◆ **Problem details**
Within the records that follow, find every line containing the string "binder". Copy those lines.

* * * * * * *

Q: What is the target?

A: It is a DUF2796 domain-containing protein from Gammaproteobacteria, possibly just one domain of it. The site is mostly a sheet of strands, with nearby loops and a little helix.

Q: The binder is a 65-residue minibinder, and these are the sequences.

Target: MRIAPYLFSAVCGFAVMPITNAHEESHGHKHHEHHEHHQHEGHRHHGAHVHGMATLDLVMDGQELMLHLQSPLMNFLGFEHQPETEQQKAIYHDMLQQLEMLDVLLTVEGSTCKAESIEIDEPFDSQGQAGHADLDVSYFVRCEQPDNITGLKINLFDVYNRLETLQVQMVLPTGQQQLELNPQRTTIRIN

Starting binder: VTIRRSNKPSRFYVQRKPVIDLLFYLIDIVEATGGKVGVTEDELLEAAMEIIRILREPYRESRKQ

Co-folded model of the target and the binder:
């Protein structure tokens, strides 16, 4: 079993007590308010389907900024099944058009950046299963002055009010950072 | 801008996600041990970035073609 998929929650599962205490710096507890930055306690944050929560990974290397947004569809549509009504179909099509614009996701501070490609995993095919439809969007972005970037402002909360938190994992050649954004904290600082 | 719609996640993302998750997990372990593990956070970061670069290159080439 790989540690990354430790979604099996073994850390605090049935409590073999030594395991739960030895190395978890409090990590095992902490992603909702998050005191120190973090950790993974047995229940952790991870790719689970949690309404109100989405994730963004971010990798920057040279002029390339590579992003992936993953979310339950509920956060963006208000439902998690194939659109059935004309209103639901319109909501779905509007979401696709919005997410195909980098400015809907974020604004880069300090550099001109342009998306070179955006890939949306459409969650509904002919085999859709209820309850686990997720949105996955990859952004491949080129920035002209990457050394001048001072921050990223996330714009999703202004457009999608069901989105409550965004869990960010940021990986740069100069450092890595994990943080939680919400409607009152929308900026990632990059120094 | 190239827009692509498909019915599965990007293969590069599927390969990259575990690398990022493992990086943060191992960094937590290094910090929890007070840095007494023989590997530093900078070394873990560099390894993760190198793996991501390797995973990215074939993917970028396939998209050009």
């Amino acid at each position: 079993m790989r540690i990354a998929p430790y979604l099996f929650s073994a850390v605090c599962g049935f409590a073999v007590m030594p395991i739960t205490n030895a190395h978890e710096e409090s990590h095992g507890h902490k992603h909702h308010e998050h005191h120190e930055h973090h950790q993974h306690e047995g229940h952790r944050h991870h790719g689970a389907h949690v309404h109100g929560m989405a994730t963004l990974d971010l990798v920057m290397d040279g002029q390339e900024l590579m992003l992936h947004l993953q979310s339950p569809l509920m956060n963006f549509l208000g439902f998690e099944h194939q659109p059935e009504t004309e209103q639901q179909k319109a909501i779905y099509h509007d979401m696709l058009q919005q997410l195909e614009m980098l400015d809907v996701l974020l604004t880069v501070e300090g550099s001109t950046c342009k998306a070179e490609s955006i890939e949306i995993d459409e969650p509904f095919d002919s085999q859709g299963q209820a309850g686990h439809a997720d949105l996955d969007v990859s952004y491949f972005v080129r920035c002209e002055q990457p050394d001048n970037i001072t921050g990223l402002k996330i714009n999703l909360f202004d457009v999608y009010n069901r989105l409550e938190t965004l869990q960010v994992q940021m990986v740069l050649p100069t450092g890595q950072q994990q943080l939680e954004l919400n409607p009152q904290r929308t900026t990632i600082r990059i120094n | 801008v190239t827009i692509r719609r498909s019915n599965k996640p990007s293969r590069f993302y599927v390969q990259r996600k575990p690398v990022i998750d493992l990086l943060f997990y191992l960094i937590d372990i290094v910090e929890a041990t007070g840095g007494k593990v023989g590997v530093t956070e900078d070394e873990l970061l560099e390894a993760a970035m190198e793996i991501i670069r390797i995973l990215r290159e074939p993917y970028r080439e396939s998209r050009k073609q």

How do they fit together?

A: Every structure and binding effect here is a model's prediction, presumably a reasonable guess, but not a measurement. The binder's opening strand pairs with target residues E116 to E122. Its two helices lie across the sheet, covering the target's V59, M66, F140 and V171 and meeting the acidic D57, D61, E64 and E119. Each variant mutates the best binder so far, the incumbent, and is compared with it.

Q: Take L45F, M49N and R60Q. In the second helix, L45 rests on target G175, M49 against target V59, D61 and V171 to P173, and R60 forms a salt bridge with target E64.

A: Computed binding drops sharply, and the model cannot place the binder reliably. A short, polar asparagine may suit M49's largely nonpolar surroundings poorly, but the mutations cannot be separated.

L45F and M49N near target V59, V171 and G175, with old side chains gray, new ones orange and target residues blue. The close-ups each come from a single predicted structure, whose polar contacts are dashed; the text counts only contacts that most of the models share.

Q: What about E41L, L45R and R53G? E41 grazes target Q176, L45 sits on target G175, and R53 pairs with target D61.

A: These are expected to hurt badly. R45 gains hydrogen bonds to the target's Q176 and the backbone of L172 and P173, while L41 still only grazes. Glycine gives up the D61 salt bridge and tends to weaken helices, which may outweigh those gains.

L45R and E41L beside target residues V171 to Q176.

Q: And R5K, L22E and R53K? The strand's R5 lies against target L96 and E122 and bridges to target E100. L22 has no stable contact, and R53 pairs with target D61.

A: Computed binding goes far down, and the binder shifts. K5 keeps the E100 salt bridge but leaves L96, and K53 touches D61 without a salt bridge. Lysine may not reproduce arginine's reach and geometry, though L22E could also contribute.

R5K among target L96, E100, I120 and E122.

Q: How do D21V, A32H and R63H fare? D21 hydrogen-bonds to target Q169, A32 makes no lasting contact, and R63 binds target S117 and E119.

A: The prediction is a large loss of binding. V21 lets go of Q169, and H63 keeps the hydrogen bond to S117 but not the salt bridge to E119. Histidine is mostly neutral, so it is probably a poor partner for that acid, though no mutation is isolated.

* * * * * * *

◆ **Problem solution**
Q: The binder is a 65-residue minibinder, and these are the sequences.
Starting binder: VTIRRSNKPSRFYVQRKPVIDLLFYLIDIVEATGGKVGVTEDELLEAAMEIIRILREPYRESRKQ
Co-folded model of the target and the binder:
A: Every structure and binding effect here is a model's prediction, presumably a reasonable guess, but not a measurement. The binder's opening strand pairs with target residues E116 to E122. Its two helices lie across the sheet, covering the target's V59, M66, F140 and V171 and meeting the acidic D57, D61, E64 and E119. Each variant mutates the best binder so far, the incumbent, and is compared with it.
A: Computed binding drops sharply, and the model cannot place the binder reliably. A short, polar asparagine may suit M49's largely nonpolar surroundings poorly, but the mutations cannot be separated.
A: Computed binding goes far down, and the binder shifts. K5 keeps the E100 salt bridge but leaves L96, and K53 touches D61 without a salt bridge. Lysine may not reproduce arginine's reach and geometry, though L22E could also contribute.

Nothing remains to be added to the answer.